╭──

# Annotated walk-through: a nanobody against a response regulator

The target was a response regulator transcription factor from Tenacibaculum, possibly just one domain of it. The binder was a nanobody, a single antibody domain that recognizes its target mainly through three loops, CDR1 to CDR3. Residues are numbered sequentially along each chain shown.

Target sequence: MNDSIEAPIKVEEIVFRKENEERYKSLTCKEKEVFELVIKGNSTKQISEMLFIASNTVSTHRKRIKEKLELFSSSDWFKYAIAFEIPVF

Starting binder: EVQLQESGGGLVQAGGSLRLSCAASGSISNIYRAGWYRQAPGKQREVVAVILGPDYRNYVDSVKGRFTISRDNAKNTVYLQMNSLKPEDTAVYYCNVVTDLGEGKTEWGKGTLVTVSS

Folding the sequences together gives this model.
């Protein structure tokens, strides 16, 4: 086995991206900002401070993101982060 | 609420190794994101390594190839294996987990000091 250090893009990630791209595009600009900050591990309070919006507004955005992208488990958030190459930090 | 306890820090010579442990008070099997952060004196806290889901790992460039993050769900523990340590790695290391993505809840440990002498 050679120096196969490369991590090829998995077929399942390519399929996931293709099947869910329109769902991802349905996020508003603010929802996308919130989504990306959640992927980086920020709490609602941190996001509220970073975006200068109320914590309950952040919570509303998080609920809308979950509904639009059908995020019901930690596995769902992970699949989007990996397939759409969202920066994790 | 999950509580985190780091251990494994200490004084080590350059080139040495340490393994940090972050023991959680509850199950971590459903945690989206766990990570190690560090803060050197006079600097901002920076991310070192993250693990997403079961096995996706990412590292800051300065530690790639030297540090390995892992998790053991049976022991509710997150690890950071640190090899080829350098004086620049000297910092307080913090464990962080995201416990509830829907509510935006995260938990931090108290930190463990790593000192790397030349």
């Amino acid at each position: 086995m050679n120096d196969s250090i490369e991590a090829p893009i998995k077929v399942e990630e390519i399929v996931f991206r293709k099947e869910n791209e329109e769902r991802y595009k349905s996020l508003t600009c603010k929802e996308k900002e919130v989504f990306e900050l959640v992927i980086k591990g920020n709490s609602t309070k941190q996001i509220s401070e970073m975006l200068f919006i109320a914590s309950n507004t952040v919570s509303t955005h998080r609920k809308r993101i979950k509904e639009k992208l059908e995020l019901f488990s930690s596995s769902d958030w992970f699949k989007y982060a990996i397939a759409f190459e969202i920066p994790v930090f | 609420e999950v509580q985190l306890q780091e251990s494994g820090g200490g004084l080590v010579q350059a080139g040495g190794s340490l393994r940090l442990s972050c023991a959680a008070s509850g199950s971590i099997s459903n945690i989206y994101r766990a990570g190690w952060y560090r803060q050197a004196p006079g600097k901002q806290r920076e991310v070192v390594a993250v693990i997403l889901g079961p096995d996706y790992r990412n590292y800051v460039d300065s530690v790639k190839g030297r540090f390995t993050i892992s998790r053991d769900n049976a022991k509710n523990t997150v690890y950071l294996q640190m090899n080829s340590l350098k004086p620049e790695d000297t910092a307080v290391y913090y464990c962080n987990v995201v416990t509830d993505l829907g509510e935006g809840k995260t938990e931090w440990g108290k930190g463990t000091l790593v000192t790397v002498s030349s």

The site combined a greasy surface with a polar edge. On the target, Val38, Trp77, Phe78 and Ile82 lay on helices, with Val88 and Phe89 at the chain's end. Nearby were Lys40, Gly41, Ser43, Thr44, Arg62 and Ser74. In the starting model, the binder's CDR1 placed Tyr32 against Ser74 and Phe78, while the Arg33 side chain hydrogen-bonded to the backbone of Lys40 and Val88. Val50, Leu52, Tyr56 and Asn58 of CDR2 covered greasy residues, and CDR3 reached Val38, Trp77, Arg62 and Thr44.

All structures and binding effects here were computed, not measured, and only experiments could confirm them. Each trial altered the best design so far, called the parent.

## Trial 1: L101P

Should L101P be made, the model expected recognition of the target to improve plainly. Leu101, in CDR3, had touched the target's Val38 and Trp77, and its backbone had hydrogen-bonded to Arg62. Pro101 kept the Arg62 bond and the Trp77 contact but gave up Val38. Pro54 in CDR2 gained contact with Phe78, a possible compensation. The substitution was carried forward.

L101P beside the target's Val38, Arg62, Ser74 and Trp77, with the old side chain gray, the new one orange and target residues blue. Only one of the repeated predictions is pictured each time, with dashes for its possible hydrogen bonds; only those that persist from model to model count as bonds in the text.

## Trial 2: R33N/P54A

╰──

> [Task prompt]:
Repeat exactly the lines from the one containing "## Trial 1: L101P" through the last line of the records above, both included, and nothing else.

> [Written response]:
## Trial 1: L101P

Should L101P be made, the model expected recognition of the target to improve plainly. Leu101, in CDR3, had touched the target's Val38 and Trp77, and its backbone had hydrogen-bonded to Arg62. Pro101 kept the Arg62 bond and the Trp77 contact but gave up Val38. Pro54 in CDR2 gained contact with Phe78, a possible compensation. The substitution was carried forward.

L101P beside the target's Val38, Arg62, Ser74 and Trp77, with the old side chain gray, the new one orange and target residues blue. Only one of the repeated predictions is pictured each time, with dashes for its possible hydrogen bonds; only those that persist from model to model count as bonds in the text.

## Trial 2: R33N/P54A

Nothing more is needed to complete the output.